Bank of America and Citi have joined JP Morgan, Credit Suisse, Morgan Stanley, Moody’s Analytics, Goldman Sachs, and Wells Fargo to launch an independent company, Octaura. Octaura’s primary goal is to develop the first open market electronic trading platform for syndicated loans and some collateralized loan obligations (CLOs).
Built carefully in partnership with Low-code software development platform Genesis Global, Octaura will offer electronic trading protocols for price negotiations, straight-through processing (STP) used for trade booking, and data and analytics features supplied by Moody’s Analytics.
Octaura started as a joint incubation and co-development initiative between Citi and Bank of America, within its Sprint (Spread Products Investment Technologies) team. Citi’s internal Velocity CLO eBidding platform and BofA’s Instinct Loan Match platform enhanced efficiency, transparency, and liquidity for users and became the inspiration for Octaura.

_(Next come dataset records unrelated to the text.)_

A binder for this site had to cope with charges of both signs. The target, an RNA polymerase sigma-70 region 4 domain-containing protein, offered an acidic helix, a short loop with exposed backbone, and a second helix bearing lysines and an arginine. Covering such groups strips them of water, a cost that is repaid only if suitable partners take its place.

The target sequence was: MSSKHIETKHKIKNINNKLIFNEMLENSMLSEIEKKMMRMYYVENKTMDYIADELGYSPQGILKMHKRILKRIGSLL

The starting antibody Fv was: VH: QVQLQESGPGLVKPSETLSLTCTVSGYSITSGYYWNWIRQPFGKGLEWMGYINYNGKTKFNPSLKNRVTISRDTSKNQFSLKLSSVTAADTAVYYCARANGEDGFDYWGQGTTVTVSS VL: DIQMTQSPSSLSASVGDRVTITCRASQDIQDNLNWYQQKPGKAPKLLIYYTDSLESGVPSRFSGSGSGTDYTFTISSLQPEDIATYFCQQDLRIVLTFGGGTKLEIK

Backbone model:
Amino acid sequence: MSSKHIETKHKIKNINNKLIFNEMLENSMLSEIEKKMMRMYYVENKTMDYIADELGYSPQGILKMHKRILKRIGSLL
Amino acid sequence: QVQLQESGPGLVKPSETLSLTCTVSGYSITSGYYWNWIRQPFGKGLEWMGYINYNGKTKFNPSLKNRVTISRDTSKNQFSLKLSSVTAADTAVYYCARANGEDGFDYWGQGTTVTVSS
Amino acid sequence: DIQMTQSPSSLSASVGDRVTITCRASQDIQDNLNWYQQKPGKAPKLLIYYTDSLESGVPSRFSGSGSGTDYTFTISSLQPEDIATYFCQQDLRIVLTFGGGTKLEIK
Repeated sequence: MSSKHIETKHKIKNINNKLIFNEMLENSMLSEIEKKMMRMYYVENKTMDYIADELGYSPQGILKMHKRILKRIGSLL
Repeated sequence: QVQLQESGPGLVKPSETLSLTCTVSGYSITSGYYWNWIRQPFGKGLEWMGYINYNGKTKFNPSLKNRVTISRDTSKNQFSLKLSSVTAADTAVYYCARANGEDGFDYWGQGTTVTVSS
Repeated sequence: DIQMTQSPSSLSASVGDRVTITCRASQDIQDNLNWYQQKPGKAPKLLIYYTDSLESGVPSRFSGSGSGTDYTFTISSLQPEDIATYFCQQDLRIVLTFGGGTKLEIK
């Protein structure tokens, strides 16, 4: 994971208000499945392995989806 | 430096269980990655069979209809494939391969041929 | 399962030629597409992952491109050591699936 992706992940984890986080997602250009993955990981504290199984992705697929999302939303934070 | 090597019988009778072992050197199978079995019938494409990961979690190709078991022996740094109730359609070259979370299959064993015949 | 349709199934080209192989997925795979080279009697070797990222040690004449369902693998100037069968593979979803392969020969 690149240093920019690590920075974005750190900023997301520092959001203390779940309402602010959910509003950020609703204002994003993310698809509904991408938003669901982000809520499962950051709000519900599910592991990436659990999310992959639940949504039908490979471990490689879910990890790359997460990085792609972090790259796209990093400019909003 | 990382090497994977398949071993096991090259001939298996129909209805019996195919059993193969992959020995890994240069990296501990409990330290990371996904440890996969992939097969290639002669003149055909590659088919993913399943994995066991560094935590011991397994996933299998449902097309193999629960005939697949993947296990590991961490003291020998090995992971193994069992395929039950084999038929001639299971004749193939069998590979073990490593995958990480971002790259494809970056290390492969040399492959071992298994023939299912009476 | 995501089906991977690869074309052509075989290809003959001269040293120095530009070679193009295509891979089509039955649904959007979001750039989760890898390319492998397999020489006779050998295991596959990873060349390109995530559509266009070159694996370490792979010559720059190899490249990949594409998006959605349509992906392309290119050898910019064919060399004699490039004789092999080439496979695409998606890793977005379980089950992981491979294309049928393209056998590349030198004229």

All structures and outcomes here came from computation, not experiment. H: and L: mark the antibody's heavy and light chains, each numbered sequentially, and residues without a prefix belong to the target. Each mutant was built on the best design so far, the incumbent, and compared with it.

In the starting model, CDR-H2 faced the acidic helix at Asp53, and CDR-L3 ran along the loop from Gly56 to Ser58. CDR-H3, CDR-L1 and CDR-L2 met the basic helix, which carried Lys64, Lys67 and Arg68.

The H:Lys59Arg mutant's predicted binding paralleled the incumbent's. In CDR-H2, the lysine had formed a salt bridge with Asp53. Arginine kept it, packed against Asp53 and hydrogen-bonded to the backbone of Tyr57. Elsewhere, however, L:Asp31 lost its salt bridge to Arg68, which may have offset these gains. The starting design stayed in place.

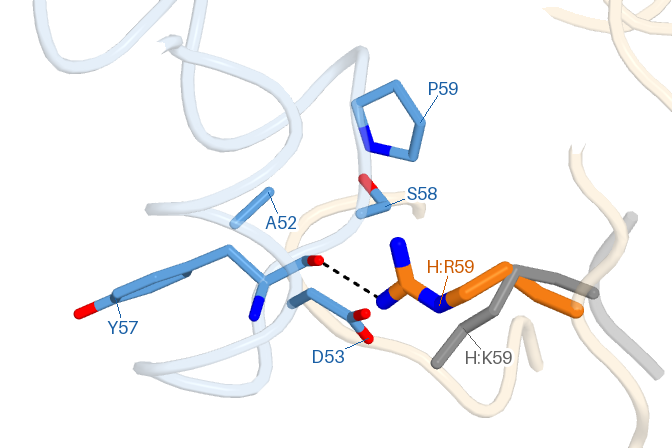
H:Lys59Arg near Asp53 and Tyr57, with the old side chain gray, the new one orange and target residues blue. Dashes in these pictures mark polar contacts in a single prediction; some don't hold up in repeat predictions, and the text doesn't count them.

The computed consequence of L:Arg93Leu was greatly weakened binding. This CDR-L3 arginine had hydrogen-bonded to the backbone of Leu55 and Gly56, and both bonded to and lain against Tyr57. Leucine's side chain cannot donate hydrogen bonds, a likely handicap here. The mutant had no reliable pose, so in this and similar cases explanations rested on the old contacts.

This launch comes at a time of unexpected growth in the CLO and syndicated loan markets that have doubled in size in the past ten years to over $1 trillion and $1.4 trillion in outstanding notional, respectively.
The Octaura venue for loans will be unveiled first, with the CLO trading venue set to follow. The firm then aims to expand to other products existing within the credit market. Industry veteran Brian Bejile was appointed as the chief executive officer, having spent more than 18 years previously in Citi, rising the ladder to global head of CLO Issuer Management.
“The secondary markets for trading syndicated loans and CLOs have not significantly evolved since syndicated loans first started trading over thirty years ago. When we launched CLO eBidding on Citi Velocity, we saw a 50 percent jump in bid volume in the first week. With that, the idea for Octaura was born.”